By: BREATHE LA

Over the last decade, e-cigarette usage or “vaping” has become a phenomenon among teenagers and young adults. Advertised as “less harmful than smoking,” vaping devices are affordable, easy to use, and don’t contain tobacco like traditional cigarettes. But this “safe” alternative to cigarette smoking has plenty of risks of its own, including respiratory and cardiovascular disease, cancer, damages to hormonal development, and addiction. Its exponential rise in popularity in recent years should not be overlooked; instead, youths should be made aware of the dangerous health implications vaping brings.  

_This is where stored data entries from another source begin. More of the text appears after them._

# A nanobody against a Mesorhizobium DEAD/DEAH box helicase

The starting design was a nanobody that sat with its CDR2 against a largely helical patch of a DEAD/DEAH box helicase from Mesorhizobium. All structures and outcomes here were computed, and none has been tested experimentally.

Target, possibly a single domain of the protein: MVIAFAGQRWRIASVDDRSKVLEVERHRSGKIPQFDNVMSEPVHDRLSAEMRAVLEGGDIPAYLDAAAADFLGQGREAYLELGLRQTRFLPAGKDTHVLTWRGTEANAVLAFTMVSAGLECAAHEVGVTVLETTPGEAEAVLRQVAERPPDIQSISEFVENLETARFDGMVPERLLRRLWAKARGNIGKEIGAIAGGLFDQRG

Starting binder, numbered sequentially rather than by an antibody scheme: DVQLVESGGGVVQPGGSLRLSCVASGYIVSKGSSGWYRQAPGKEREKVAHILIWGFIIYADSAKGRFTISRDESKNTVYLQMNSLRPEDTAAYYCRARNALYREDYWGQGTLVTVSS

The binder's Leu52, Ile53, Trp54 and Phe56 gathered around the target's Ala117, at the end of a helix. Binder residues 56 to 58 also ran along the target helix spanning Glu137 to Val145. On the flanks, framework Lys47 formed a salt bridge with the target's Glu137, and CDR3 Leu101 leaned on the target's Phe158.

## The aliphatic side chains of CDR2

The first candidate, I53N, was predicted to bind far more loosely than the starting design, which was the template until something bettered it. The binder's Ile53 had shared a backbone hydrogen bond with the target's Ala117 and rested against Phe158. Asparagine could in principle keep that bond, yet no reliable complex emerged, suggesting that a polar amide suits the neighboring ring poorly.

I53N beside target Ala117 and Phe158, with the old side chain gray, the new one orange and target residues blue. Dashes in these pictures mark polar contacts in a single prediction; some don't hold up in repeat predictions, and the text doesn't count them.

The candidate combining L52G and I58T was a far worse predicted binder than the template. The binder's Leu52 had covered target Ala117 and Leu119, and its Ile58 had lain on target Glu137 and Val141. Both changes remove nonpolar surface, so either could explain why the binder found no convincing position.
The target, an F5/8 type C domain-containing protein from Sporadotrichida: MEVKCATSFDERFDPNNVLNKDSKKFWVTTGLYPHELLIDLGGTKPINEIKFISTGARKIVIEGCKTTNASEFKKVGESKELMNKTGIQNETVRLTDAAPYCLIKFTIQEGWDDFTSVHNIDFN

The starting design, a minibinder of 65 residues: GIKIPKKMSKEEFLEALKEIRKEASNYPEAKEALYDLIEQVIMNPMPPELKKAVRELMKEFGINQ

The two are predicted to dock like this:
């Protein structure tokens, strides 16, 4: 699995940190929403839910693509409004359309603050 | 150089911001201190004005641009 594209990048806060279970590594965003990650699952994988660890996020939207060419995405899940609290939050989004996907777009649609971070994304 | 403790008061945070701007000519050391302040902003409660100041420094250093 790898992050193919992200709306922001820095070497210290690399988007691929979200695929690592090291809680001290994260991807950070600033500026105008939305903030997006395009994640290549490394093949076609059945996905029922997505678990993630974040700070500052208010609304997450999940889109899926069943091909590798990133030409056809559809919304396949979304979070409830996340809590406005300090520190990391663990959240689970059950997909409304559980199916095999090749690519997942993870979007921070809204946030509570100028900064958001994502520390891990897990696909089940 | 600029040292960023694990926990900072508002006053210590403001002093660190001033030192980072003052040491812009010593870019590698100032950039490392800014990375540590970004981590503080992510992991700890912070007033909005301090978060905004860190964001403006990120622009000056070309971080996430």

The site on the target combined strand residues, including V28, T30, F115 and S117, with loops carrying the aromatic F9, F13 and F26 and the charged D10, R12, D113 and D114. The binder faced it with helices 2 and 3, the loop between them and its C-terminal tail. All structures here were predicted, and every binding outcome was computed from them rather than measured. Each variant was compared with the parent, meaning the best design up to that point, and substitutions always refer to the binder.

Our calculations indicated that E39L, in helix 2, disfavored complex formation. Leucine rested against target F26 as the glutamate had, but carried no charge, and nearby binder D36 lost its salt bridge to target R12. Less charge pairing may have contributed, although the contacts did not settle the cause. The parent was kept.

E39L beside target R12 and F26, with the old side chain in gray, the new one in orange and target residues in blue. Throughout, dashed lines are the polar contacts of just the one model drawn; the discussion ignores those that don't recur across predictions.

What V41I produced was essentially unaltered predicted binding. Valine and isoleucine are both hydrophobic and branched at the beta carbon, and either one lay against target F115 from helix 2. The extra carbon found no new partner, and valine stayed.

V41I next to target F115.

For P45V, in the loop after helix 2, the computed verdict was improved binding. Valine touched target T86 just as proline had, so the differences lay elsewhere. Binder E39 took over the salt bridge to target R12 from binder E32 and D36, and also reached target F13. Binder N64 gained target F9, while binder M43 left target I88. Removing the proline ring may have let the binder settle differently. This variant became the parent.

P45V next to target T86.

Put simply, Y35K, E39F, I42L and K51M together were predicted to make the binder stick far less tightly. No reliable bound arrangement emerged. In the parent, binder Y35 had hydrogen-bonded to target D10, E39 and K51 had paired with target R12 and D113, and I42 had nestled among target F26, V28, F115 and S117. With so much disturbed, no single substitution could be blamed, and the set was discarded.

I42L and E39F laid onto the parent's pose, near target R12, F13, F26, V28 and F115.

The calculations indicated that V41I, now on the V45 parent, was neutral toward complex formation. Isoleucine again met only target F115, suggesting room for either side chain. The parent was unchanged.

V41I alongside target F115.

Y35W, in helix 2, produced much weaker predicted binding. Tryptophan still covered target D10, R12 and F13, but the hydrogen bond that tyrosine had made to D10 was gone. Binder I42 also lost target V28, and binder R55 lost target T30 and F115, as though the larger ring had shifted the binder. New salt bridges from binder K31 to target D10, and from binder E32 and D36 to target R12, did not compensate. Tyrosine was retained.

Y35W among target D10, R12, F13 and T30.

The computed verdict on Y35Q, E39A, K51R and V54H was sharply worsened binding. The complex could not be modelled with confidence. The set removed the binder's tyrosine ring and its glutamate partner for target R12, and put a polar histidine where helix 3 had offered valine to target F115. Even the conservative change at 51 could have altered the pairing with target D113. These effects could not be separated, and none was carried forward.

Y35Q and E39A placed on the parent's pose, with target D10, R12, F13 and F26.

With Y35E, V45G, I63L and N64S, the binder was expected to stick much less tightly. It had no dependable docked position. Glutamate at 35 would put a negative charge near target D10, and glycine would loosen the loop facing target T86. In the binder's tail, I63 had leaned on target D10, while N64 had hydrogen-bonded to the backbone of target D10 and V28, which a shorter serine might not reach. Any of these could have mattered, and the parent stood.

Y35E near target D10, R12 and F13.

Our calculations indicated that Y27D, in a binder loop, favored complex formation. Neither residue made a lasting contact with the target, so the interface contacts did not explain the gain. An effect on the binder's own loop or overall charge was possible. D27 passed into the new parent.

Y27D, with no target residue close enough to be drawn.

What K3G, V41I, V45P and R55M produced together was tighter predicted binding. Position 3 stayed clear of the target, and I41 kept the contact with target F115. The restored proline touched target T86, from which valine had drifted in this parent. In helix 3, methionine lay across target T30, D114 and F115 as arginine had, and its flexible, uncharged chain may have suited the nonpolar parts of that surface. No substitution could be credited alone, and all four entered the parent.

People get hooked on vaping the same reason they do smoking cigarettes: nicotine. Nicotine is a highly addictive chemical that resides in tobacco. Once inhaled, nicotine enters the bloodstream and brain. The regular consumption of nicotine leads to both an increased tolerance and a reliance on it to achieve normal brain function. At that point it’s an addiction. 

Of the many different vaping products, the most popular is Juul. Founded in 2015, Juul sold “starter kits” that contained a Juul vaping device (which looks like a long USB drive), a charging base, and four Juul “pods,” each with different flavors each Juul pod contains as much nicotine as a pack of cigarettes.  

While Juul devices used easy to insert flavor pods, other companies developed products that required filling a vaping device with a flavored “juice.”  After criticism and lawsuits against Juul for its product marketing that appeared to directly target youth and teens with bright colors, sweet flavors, and ads placed on internet sites that teens frequented, Juul stopped producing most flavored pods.  The FDA soon followed with a rule prohibiting pre-filled flavored vape pods that snap into vapes like Juul devices, except for menthol or tobacco flavors.   

But there was no restriction on refillable vapes, or on disposable vapes, which at that point, the popularity increased for disposable vapes that come pre-charged and pre-filled with high-potency nicotine juice in kid-friendly flavors. 

As a result, disposable vapes (with brands such as Puff Bar and Posh) are available for as little as ten dollars each and are growing in popularity among teens.    

What makes vaping so attractive to young users? Primarily it is the wide variety of fruit and candy flavors. Vapers can taste the flavor of their e-cigarette when they take a hit, which makes the experience that much more satisfying. But don’t be fooled; no matter the brand, flavor, or nicotine strength, nothing about these sleek, discreet devices is safe. But the effects on their health, even if used for a short time, can be irreversible. 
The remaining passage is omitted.